* [Assigned task]: Retype each entry below exactly. Do not carry any image over.

* [Data under study]:
# # #
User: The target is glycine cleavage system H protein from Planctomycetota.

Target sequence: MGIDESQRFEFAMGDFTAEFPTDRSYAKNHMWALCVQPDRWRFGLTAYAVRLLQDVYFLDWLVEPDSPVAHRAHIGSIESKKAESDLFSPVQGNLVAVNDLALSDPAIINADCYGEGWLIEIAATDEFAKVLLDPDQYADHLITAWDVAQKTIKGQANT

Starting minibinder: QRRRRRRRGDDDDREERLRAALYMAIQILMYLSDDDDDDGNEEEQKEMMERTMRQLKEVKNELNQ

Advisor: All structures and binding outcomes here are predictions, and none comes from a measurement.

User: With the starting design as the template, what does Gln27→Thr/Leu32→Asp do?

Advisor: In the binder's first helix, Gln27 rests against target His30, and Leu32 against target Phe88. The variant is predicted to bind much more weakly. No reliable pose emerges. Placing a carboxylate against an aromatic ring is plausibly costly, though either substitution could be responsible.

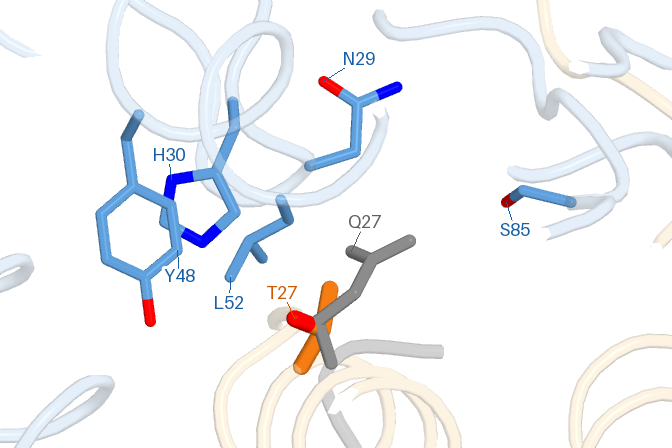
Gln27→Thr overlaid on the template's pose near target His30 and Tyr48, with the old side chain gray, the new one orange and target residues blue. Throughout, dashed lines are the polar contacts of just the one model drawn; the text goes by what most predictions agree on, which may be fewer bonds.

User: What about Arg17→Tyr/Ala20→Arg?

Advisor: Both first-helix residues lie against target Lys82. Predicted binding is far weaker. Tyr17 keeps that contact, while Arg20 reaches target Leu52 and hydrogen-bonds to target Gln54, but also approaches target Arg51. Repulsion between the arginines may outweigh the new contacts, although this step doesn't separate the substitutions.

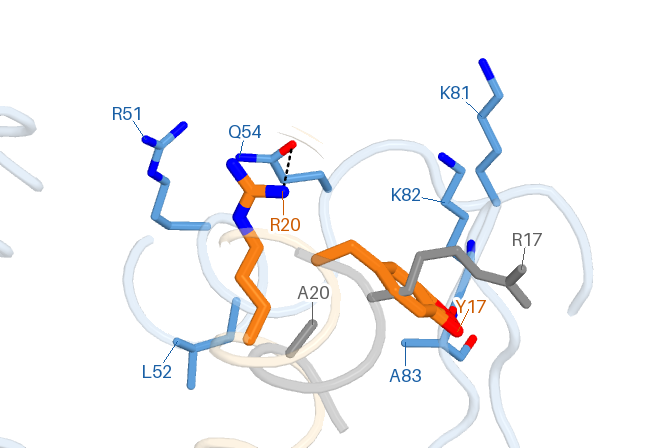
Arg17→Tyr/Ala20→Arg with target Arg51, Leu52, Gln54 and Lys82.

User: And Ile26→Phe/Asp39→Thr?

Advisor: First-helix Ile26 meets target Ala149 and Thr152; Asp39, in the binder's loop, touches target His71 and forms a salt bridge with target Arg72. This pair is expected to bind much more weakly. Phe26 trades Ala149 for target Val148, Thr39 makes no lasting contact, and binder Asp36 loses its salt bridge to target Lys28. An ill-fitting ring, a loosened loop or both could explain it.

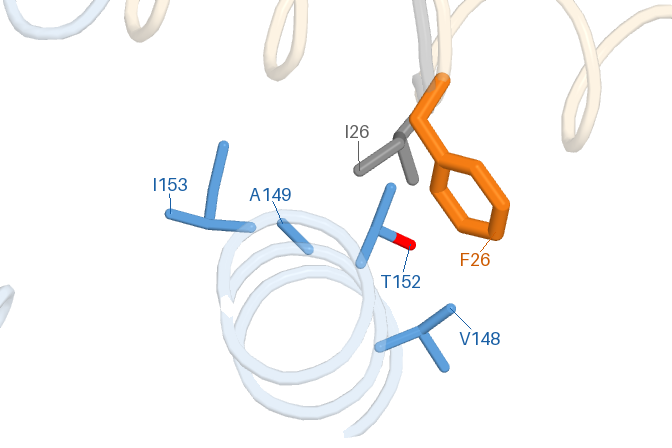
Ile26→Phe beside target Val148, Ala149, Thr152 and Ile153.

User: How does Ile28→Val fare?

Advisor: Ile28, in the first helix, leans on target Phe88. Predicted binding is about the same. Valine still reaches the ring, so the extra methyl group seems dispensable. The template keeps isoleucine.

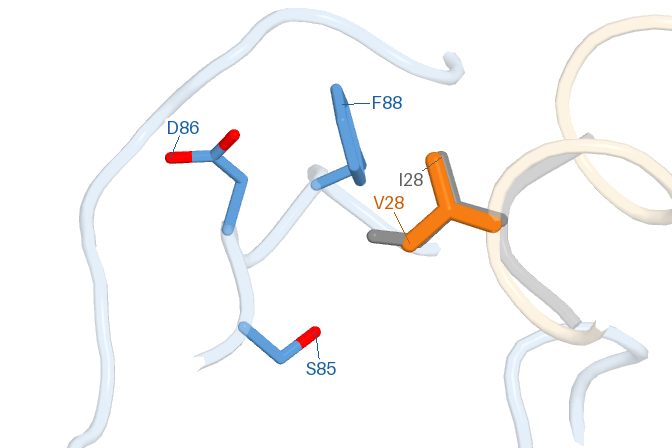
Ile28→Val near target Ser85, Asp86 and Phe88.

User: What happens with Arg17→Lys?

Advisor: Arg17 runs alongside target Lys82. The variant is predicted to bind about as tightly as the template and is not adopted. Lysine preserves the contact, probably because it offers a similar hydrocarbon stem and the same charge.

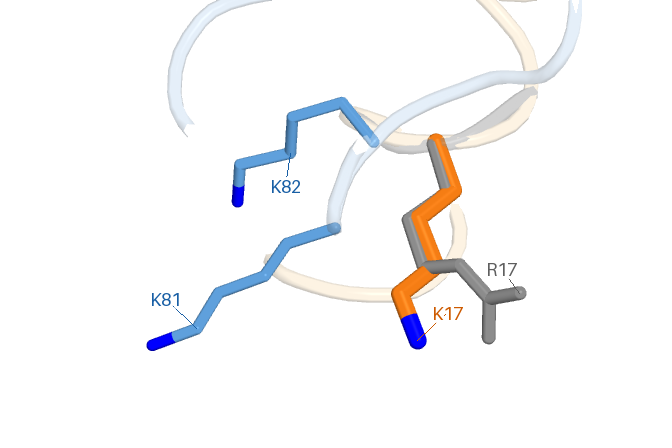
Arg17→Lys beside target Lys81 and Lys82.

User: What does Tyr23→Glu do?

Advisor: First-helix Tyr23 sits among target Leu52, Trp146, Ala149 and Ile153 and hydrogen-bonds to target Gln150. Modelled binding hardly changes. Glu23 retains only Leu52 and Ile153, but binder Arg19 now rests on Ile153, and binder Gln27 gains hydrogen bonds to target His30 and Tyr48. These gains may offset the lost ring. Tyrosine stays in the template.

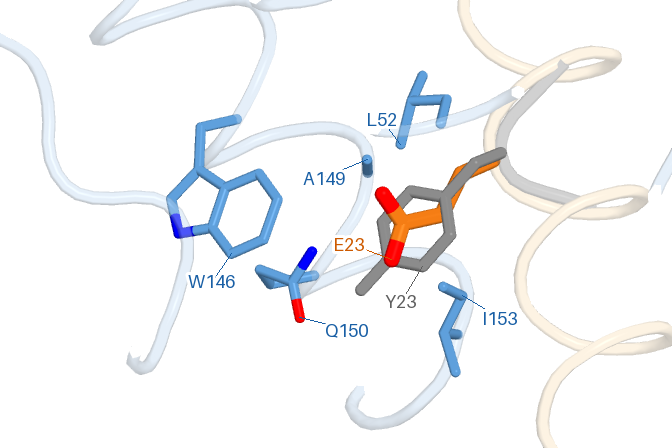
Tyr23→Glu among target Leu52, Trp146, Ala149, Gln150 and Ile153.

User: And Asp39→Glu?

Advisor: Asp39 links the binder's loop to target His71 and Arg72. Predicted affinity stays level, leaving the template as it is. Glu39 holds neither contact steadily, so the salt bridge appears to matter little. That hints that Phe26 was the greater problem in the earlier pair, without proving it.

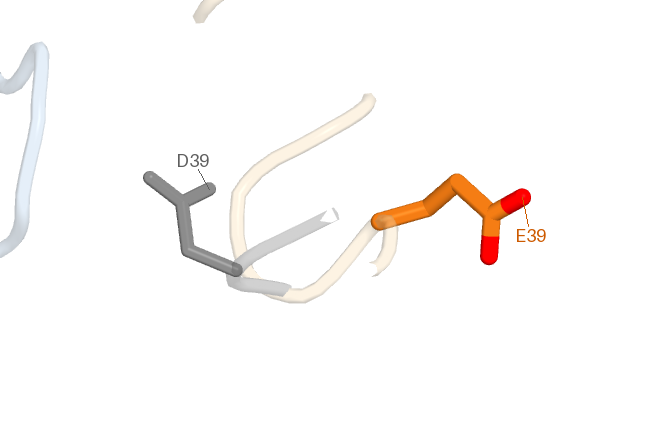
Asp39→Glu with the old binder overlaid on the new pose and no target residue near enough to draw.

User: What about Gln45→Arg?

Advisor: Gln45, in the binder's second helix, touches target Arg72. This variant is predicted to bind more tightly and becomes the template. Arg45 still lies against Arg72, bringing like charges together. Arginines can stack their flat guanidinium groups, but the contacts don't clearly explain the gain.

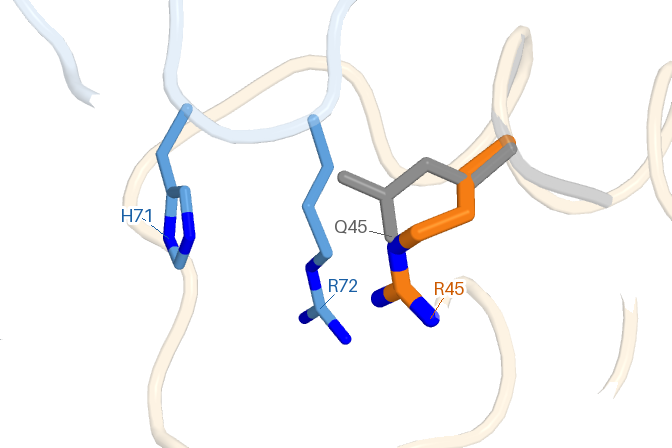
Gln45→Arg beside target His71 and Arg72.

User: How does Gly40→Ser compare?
# # #
* [Task output]:
User: The target is glycine cleavage system H protein from Planctomycetota.

Target sequence: MGIDESQRFEFAMGDFTAEFPTDRSYAKNHMWALCVQPDRWRFGLTAYAVRLLQDVYFLDWLVEPDSPVAHRAHIGSIESKKAESDLFSPVQGNLVAVNDLALSDPAIINADCYGEGWLIEIAATDEFAKVLLDPDQYADHLITAWDVAQKTIKGQANT

Starting minibinder: QRRRRRRRGDDDDREERLRAALYMAIQILMYLSDDDDDDGNEEEQKEMMERTMRQLKEVKNELNQ

Advisor: All structures and binding outcomes here are predictions, and none comes from a measurement.

User: With the starting design as the template, what does Gln27→Thr/Leu32→Asp do?

Advisor: In the binder's first helix, Gln27 rests against target His30, and Leu32 against target Phe88. The variant is predicted to bind much more weakly. No reliable pose emerges. Placing a carboxylate against an aromatic ring is plausibly costly, though either substitution could be responsible.

Gln27→Thr overlaid on the template's pose near target His30 and Tyr48, with the old side chain gray, the new one orange and target residues blue. Throughout, dashed lines are the polar contacts of just the one model drawn; the text goes by what most predictions agree on, which may be fewer bonds.

User: What about Arg17→Tyr/Ala20→Arg?

Advisor: Both first-helix residues lie against target Lys82. Predicted binding is far weaker. Tyr17 keeps that contact, while Arg20 reaches target Leu52 and hydrogen-bonds to target Gln54, but also approaches target Arg51. Repulsion between the arginines may outweigh the new contacts, although this step doesn't separate the substitutions.

Arg17→Tyr/Ala20→Arg with target Arg51, Leu52, Gln54 and Lys82.

User: And Ile26→Phe/Asp39→Thr?

Advisor: First-helix Ile26 meets target Ala149 and Thr152; Asp39, in the binder's loop, touches target His71 and forms a salt bridge with target Arg72. This pair is expected to bind much more weakly. Phe26 trades Ala149 for target Val148, Thr39 makes no lasting contact, and binder Asp36 loses its salt bridge to target Lys28. An ill-fitting ring, a loosened loop or both could explain it.

Ile26→Phe beside target Val148, Ala149, Thr152 and Ile153.

User: How does Ile28→Val fare?

Advisor: Ile28, in the first helix, leans on target Phe88. Predicted binding is about the same. Valine still reaches the ring, so the extra methyl group seems dispensable. The template keeps isoleucine.

Ile28→Val near target Ser85, Asp86 and Phe88.

User: What happens with Arg17→Lys?

Advisor: Arg17 runs alongside target Lys82. The variant is predicted to bind about as tightly as the template and is not adopted. Lysine preserves the contact, probably because it offers a similar hydrocarbon stem and the same charge.

Arg17→Lys beside target Lys81 and Lys82.

User: What does Tyr23→Glu do?

Advisor: First-helix Tyr23 sits among target Leu52, Trp146, Ala149 and Ile153 and hydrogen-bonds to target Gln150. Modelled binding hardly changes. Glu23 retains only Leu52 and Ile153, but binder Arg19 now rests on Ile153, and binder Gln27 gains hydrogen bonds to target His30 and Tyr48. These gains may offset the lost ring. Tyrosine stays in the template.

Tyr23→Glu among target Leu52, Trp146, Ala149, Gln150 and Ile153.

User: And Asp39→Glu?

Advisor: Asp39 links the binder's loop to target His71 and Arg72. Predicted affinity stays level, leaving the template as it is. Glu39 holds neither contact steadily, so the salt bridge appears to matter little. That hints that Phe26 was the greater problem in the earlier pair, without proving it.

Asp39→Glu with the old binder overlaid on the new pose and no target residue near enough to draw.

User: What about Gln45→Arg?

Advisor: Gln45, in the binder's second helix, touches target Arg72. This variant is predicted to bind more tightly and becomes the template. Arg45 still lies against Arg72, bringing like charges together. Arginines can stack their flat guanidinium groups, but the contacts don't clearly explain the gain.

Gln45→Arg beside target His71 and Arg72.

User: How does Gly40→Ser compare?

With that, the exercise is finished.